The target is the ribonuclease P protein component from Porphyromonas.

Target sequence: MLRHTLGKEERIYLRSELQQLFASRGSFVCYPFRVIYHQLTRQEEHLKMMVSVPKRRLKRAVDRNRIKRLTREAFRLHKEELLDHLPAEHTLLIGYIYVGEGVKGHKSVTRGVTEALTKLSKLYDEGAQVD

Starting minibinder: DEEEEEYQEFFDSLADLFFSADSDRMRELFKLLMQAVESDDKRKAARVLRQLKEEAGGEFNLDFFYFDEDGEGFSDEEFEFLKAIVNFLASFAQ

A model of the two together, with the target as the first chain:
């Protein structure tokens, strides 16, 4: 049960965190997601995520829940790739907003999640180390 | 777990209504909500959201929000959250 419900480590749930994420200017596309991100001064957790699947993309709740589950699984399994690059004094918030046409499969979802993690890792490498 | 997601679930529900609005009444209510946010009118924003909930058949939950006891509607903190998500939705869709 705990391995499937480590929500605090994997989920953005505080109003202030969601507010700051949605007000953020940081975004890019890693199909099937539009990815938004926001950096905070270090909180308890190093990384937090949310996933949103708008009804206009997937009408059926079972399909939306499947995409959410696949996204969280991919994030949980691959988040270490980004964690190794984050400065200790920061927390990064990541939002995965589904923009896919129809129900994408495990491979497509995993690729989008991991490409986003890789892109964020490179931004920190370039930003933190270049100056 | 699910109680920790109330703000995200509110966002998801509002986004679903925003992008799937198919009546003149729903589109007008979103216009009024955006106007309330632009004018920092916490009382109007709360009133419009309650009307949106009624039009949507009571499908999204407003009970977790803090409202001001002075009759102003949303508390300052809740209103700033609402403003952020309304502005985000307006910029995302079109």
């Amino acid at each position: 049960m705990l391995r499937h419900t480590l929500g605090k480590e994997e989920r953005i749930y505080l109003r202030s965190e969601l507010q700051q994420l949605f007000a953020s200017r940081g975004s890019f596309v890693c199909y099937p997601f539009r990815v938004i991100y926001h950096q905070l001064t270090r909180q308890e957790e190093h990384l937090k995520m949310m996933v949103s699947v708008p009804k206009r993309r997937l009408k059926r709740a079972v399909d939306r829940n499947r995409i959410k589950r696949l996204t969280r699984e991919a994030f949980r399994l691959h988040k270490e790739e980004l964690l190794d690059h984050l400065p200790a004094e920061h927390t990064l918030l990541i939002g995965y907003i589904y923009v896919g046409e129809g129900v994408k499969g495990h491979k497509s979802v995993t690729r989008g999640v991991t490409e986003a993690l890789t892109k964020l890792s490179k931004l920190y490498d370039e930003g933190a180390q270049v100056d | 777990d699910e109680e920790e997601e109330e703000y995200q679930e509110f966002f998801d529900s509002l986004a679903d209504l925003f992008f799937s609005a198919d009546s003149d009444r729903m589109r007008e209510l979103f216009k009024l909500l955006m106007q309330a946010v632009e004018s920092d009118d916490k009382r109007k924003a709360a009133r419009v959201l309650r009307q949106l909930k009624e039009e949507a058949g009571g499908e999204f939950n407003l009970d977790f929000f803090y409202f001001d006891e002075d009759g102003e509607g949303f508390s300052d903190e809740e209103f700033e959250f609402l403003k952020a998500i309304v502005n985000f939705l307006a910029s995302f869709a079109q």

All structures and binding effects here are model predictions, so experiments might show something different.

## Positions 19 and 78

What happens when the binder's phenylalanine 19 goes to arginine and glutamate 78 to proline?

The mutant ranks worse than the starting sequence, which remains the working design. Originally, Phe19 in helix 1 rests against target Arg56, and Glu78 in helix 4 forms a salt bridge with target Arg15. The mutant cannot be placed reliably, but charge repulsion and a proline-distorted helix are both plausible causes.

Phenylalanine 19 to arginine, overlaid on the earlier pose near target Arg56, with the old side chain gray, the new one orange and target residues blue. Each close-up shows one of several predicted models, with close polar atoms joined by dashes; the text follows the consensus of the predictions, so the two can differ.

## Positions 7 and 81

········

→ What you have to do
Give the data back in full, exactly as written.

→ Expected answer
The target is the ribonuclease P protein component from Porphyromonas.

Target sequence: MLRHTLGKEERIYLRSELQQLFASRGSFVCYPFRVIYHQLTRQEEHLKMMVSVPKRRLKRAVDRNRIKRLTREAFRLHKEELLDHLPAEHTLLIGYIYVGEGVKGHKSVTRGVTEALTKLSKLYDEGAQVD

Starting minibinder: DEEEEEYQEFFDSLADLFFSADSDRMRELFKLLMQAVESDDKRKAARVLRQLKEEAGGEFNLDFFYFDEDGEGFSDEEFEFLKAIVNFLASFAQ

A model of the two together, with the target as the first chain:
């Protein structure tokens, strides 16, 4: 049960965190997601995520829940790739907003999640180390 | 777990209504909500959201929000959250 419900480590749930994420200017596309991100001064957790699947993309709740589950699984399994690059004094918030046409499969979802993690890792490498 | 997601679930529900609005009444209510946010009118924003909930058949939950006891509607903190998500939705869709 705990391995499937480590929500605090994997989920953005505080109003202030969601507010700051949605007000953020940081975004890019890693199909099937539009990815938004926001950096905070270090909180308890190093990384937090949310996933949103708008009804206009997937009408059926079972399909939306499947995409959410696949996204969280991919994030949980691959988040270490980004964690190794984050400065200790920061927390990064990541939002995965589904923009896919129809129900994408495990491979497509995993690729989008991991490409986003890789892109964020490179931004920190370039930003933190270049100056 | 699910109680920790109330703000995200509110966002998801509002986004679903925003992008799937198919009546003149729903589109007008979103216009009024955006106007309330632009004018920092916490009382109007709360009133419009309650009307949106009624039009949507009571499908999204407003009970977790803090409202001001002075009759102003949303508390300052809740209103700033609402403003952020309304502005985000307006910029995302079109």
């Amino acid at each position: 049960m705990l391995r499937h419900t480590l929500g605090k480590e994997e989920r953005i749930y505080l109003r202030s965190e969601l507010q700051q994420l949605f007000a953020s200017r940081g975004s890019f596309v890693c199909y099937p997601f539009r990815v938004i991100y926001h950096q905070l001064t270090r909180q308890e957790e190093h990384l937090k995520m949310m996933v949103s699947v708008p009804k206009r993309r997937l009408k059926r709740a079972v399909d939306r829940n499947r995409i959410k589950r696949l996204t969280r699984e991919a994030f949980r399994l691959h988040k270490e790739e980004l964690l190794d690059h984050l400065p200790a004094e920061h927390t990064l918030l990541i939002g995965y907003i589904y923009v896919g046409e129809g129900v994408k499969g495990h491979k497509s979802v995993t690729r989008g999640v991991t490409e986003a993690l890789t892109k964020l890792s490179k931004l920190y490498d370039e930003g933190a180390q270049v100056d | 777990d699910e109680e920790e997601e109330e703000y995200q679930e509110f966002f998801d529900s509002l986004a679903d209504l925003f992008f799937s609005a198919d009546s003149d009444r729903m589109r007008e209510l979103f216009k009024l909500l955006m106007q309330a946010v632009e004018s920092d009118d916490k009382r109007k924003a709360a009133r419009v959201l309650r009307q949106l909930k009624e039009e949507a058949g009571g499908e999204f939950n407003l009970d977790f929000f803090y409202f001001d006891e002075d009759g102003e509607g949303f508390s300052d903190e809740e209103f700033e959250f609402l403003k952020a998500i309304v502005n985000f939705l307006a910029s995302f869709a079109q």

All structures and binding effects here are model predictions, so experiments might show something different.

## Positions 19 and 78

What happens when the binder's phenylalanine 19 goes to arginine and glutamate 78 to proline?

The mutant ranks worse than the starting sequence, which remains the working design. Originally, Phe19 in helix 1 rests against target Arg56, and Glu78 in helix 4 forms a salt bridge with target Arg15. The mutant cannot be placed reliably, but charge repulsion and a proline-distorted helix are both plausible causes.

Phenylalanine 19 to arginine, overlaid on the earlier pose near target Arg56, with the old side chain gray, the new one orange and target residues blue. Each close-up shows one of several predicted models, with close polar atoms joined by dashes; the text follows the consensus of the predictions, so the two can differ.

## Positions 7 and 81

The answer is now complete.